En el número catorce de la calle Lázaro Alonso, en Medina de Rioseco, un cocodrilo de tres metros de largo desciende por la fachada en dirección a la acera. El lagarto avanza con sus fauces abiertas, venciendo a la ley de gravedad, y una no sabe si echarse a correr o subirse a un taburete para mirarlo mejor. Como buen depredador, es una criatura hermosa, inverosímil en un pueblo de cuatro mil habitantes. A estas horas, las nueve de la mañana, la luz del sol pule las escamas de cobre y colorea la piel dura y lisa del animal. Si hasta parece hecho de azúcar… Y lo está.
Un preso que cumplía trabajos forzados tuvo una idea para librarse del animal. Cogió un espejo y lo usó como escudo. Al encontrarse con su reflejo, el animal quedó paralizado y desconcertado, puesto en suerte para el lance con el que el prisionero le dio muerte. La hazaña le valió al hombre su libertad y al pueblo la paz de la que durante noches no había podido disfrutar. Para celebrar que al fin podrían reanudar las obras de la iglesia, los riosecanos exhibieron la piel del reptil como ofrenda a la virgen, adornaron con guirnaldas las puertas de todas las casas y repartieron dulces de colores en forma de cocodrilo.
Hasta el día de doy, el caimán de tres metros que una vecina ha tenido a bien colocar en la fachada de su casa se ha convertido en símbolo y reclamo de este pueblo de Tierra de Campos, un lugar que convierte a sus monstruos en golosinas, como si las pesadillas pudiesen disolverse a lametones como un piruleta, o incluso, y lo que resulta aún mejor, para venderlas como souvenir junto a una caja de marinas de hojaldre, abisiños y rosquillas de palo.

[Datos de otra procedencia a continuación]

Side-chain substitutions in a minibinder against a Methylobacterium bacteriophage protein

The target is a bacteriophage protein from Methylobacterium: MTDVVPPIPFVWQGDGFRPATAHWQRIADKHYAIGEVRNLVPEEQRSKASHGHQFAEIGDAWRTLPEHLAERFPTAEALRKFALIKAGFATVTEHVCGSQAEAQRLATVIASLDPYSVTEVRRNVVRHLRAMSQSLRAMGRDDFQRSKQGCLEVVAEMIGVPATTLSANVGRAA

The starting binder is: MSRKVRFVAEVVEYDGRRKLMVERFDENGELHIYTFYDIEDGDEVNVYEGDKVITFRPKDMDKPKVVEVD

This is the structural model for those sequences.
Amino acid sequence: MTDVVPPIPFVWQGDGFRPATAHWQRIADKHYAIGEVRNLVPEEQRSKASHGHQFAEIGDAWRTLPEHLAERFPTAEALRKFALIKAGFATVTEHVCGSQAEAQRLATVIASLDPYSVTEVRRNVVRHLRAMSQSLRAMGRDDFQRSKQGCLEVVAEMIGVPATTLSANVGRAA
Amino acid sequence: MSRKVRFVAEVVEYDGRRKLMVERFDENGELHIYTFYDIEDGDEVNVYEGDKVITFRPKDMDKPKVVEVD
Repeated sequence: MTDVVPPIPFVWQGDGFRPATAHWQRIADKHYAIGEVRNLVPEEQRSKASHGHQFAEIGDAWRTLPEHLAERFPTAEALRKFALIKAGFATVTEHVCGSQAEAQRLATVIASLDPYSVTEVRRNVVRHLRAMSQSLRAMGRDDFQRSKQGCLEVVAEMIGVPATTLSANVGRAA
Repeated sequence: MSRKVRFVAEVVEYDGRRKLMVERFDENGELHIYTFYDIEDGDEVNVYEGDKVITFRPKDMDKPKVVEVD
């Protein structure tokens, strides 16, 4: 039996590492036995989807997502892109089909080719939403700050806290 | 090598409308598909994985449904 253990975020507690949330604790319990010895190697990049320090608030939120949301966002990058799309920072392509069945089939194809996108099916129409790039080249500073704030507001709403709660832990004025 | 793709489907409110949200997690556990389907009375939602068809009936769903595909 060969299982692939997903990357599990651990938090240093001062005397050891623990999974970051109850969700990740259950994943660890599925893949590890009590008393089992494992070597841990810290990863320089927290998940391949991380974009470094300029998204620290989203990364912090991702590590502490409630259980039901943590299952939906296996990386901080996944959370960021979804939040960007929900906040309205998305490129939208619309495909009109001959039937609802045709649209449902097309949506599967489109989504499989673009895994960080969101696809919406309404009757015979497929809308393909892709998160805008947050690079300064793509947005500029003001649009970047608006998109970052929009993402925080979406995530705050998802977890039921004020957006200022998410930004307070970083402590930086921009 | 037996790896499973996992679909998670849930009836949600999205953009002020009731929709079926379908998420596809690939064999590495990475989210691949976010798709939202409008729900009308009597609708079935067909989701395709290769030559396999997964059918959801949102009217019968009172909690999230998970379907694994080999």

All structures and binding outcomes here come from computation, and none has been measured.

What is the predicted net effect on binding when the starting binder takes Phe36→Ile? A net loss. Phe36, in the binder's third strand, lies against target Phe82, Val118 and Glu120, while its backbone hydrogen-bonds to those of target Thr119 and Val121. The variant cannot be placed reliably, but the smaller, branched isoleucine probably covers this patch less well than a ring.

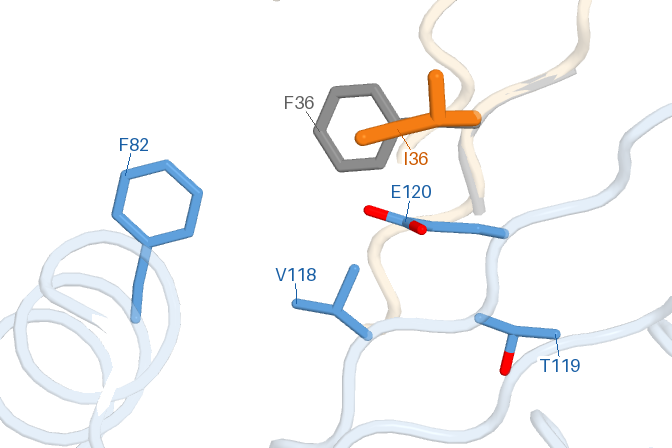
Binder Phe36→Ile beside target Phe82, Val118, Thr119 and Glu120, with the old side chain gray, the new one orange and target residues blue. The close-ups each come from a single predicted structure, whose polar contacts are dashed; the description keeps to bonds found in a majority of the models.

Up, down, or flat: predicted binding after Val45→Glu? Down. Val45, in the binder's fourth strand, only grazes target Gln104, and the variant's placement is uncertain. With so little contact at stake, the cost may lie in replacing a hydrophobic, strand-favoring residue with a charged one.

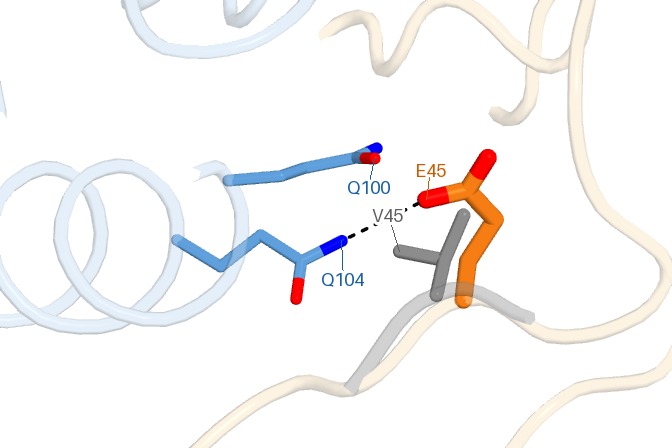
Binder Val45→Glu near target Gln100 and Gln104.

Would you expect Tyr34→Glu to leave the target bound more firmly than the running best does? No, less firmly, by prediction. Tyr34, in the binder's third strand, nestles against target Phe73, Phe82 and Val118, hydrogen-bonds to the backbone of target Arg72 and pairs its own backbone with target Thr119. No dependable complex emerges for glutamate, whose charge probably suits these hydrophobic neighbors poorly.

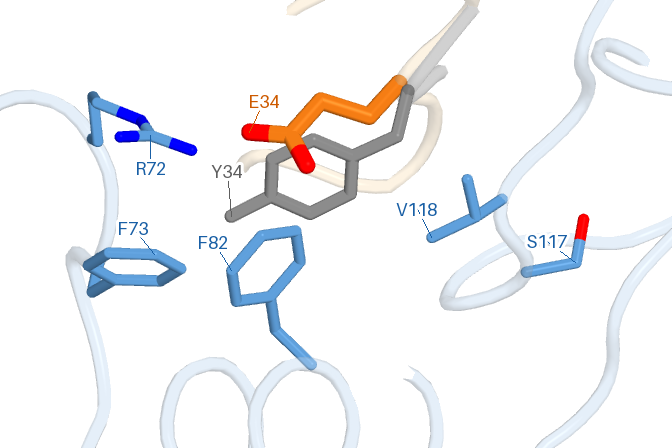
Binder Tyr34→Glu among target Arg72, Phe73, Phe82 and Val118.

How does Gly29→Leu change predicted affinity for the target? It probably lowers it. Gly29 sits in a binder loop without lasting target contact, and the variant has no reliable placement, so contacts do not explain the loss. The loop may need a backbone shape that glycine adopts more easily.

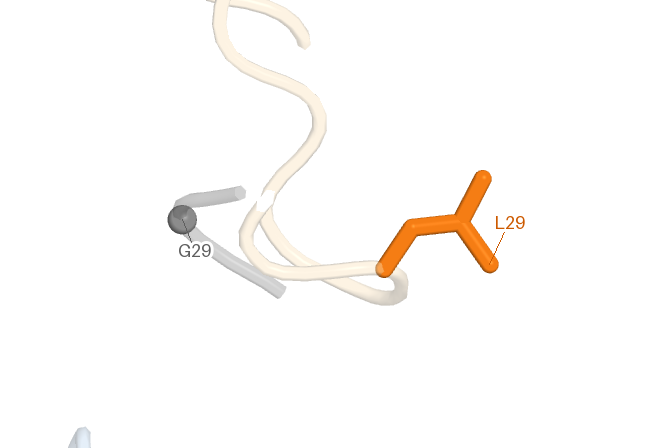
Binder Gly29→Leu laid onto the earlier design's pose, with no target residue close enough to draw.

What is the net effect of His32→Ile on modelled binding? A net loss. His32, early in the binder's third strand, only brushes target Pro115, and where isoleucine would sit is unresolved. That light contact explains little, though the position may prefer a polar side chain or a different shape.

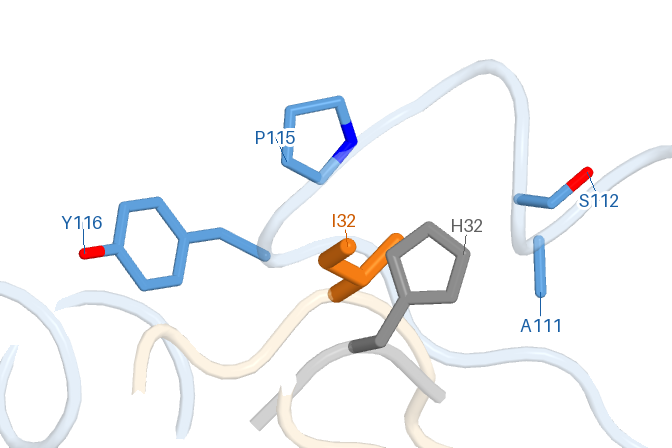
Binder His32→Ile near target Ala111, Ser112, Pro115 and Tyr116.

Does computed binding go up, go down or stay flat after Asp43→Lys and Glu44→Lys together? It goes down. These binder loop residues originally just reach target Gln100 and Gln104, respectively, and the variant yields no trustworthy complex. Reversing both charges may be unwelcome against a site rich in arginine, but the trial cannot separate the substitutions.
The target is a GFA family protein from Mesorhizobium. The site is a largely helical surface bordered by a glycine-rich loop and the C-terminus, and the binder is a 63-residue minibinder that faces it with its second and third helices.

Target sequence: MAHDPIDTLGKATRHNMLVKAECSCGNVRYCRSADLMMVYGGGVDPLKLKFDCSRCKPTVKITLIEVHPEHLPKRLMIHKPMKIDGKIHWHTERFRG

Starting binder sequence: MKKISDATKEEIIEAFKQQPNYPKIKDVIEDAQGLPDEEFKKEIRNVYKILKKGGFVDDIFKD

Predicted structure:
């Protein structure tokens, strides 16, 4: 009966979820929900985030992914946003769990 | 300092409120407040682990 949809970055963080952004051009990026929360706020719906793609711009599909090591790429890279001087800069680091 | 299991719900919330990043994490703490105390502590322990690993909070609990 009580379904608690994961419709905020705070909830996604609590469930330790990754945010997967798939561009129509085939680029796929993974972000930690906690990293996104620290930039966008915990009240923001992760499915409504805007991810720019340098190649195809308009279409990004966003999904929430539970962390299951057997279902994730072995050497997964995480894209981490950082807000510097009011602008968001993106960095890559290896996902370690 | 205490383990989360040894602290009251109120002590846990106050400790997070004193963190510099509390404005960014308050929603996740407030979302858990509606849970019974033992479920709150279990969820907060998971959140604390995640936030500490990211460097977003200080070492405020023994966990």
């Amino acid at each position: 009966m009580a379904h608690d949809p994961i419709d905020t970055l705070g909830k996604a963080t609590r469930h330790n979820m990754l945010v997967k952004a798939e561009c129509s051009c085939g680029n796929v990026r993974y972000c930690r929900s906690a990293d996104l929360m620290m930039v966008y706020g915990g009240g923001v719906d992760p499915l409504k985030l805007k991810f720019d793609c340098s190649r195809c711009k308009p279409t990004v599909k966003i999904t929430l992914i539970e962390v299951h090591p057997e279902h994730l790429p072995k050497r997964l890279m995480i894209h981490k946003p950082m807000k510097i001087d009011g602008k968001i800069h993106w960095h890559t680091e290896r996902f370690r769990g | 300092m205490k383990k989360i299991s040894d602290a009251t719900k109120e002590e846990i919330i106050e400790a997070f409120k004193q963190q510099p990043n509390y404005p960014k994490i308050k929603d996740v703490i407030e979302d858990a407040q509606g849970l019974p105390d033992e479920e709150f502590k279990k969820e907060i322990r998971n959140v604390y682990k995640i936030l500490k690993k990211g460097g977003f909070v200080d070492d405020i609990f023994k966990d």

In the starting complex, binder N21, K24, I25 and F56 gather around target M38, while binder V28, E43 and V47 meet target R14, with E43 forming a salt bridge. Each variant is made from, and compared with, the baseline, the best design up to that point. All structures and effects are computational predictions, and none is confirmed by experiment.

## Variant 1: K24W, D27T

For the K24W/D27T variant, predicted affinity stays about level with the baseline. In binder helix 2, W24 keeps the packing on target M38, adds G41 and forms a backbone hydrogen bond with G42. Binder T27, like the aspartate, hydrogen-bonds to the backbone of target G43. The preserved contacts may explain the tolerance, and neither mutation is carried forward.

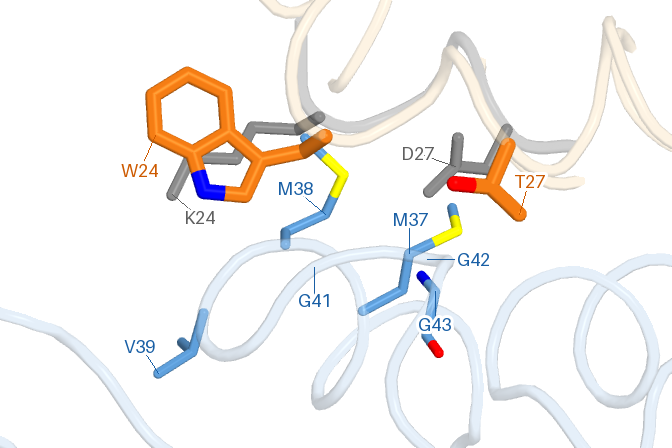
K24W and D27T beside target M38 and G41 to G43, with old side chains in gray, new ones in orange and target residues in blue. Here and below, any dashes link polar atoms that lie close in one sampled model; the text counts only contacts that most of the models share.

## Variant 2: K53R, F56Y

De pie, sembrada en el empedrado de la calle Lázaro Alonso, contemplo las mandíbulas del lagarto. Desde abajo, sus dientes lucen más próximos y su gesto se embravece, casi a punto de rugir. Aunque hace frío y las calles aún están empapadas por las lluvias de la noche, permanezco imantada de asombro, como solo puede postrarse alguien ante un animal de azúcar.
Para «los mexicas» las fauces de los cocodrilos eran la puerta de entrada al inframundo, y por eso usaban sus mandíbulas como yelmo o escudo, también como manta funeraria. Son las nueve de la mañana de un domingo de otoño. En Medina de Rioseco he conocido a un cocodrilo de caramelo y creo, firmemente, que podríamos entendernos a dentelladas o quién sabe si lamiéndonos lentamente. Con la buena educación de los reptiles y los moribundos.